A first spring 52 and a second spring 53 are provided between the first base body 50 and the second base body 51 except for the overlapping portion thereof. Further, the first stopper 38 in the above embodiment corresponds to the first stopper 51 at the end of the first base body, and similarly, the second stopper 39 corresponds to the first stopper 51 at the end of the first base body 50. Second stopper 5 provided on the drawer surface
It corresponds to 5.

When removing the coating of the optical fiber using the structure described above, the first and second grooves 34, 3
After passing the optical fiber core wire 8 through the second base body 5
All you have to do is push down and pull the optical fiber core 8. In this manner, the coating of the optical fiber can be easily removed.

[Brief explanation of the drawing]

FIG. 1 is a diagram showing a cross-sectional view of an optical fiber core wire;
2 to 4 show a conventional example, FIG. 5 to 8 show an embodiment of the present invention, and FIG. 9 shows a diagram of an embodiment shown in FIGS. 5 to 8. FIG. 10 is a diagram showing a second modification of the embodiment shown in FIGS. 5 to 8. FIG. DESCRIPTION OF SYMBOLS 1... Optical fiber raw wire, 2... Primary coat layer, 3... Outer skin, 8... Optical fiber core wire, 3
0,50...First base body, 31,51...Second base body, 32,33...Opposing surface, 34,45...First groove, 35,46...Second groove, 36... …First
blade, 37... second blade, 38, 54... first stopper, 39, 55... second stopper,
40... Cutting section.

Claims (1)

[Scope of Claims] 1. An optical fiber core having first and second base bodies superimposed on each other, and a flat portion formed on each opposing surface of the first and second base bodies and parallel to the opposing surfaces. first and second grooves for guiding the optical fiber; moving first and second blades, which are provided to face each other at a predetermined angle with respect to the direction, and the first and second base bodies in a direction perpendicular to the axis of the optical fiber core; An optical fiber sheath stripping device, further comprising a moving mechanism for making incisions in the sheathing portion of the optical fiber core with the first and second blades. 2. Claim 1, characterized in that the first or second base body has a stopper for the first and second blades to cut only into the coated portion of the optical fiber core wire.
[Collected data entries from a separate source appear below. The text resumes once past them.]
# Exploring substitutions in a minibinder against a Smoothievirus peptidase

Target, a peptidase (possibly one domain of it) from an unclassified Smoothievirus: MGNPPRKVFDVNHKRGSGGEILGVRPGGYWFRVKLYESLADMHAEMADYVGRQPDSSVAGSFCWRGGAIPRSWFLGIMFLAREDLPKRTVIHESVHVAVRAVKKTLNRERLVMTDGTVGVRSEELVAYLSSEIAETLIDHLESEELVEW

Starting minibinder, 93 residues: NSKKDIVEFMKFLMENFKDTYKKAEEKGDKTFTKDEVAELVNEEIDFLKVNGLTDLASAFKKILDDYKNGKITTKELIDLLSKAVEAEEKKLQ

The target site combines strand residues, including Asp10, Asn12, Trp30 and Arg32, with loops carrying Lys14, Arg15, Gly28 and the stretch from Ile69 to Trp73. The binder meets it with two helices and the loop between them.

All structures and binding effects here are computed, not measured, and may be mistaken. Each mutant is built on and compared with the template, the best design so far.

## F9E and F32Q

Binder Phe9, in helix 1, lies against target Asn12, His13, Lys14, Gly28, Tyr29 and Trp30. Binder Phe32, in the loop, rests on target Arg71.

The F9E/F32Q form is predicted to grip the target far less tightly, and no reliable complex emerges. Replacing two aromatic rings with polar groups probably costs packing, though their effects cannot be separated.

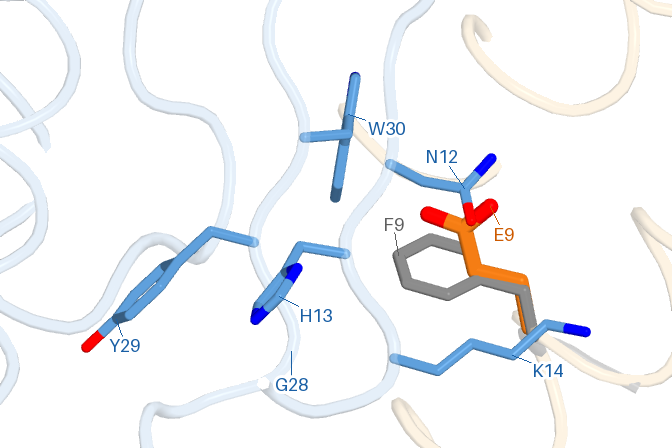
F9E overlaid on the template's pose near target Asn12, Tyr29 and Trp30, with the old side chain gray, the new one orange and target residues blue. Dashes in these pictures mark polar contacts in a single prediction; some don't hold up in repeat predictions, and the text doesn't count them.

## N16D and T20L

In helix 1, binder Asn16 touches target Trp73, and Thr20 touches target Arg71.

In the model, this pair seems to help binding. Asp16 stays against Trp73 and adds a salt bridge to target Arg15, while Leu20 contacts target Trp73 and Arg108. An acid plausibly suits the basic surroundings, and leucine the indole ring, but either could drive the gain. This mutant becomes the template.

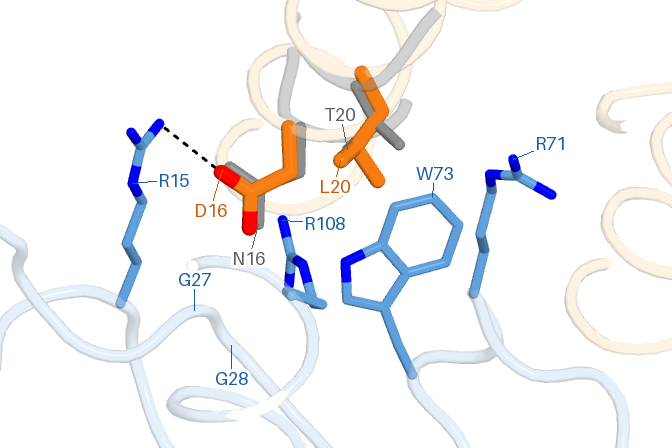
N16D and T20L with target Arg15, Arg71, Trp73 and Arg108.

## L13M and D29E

Optical fiber stripping device. 3. Claims characterized in that the first or second base body has a stopper for preventing the first and second base bodies from moving relative to each other in the axial direction of the optical fiber core wire. 2. The optical fiber sheath stripping device according to item 1. 4. The optical fiber sheath remover according to claim 1, wherein the first and second grooves have the same shape. 5. The optical fiber sheath remover according to claim 1, wherein the first or second groove is semi-elliptical. 6. The optical fiber sheath remover according to claim 1, wherein the first or second groove has a rectangular shape. 7. Each end of the first or second groove in the direction in which the first or second blade is provided substantially coincides with a part of the outer peripheral surface of the optical fiber core wire. The optical fiber decoating device according to scope 1. 8. Claim 1, wherein the protrusion width of the first and second blades from the ends of the first and second grooves substantially matches the thickness of the coating portion of the optical fiber core wire. Optical fiber sheath stripping device described in . 9. The optical fiber coating according to claim 1, wherein the axial ends of the first and second grooves are provided with tapers for introducing the optical fiber core wire. Escape device.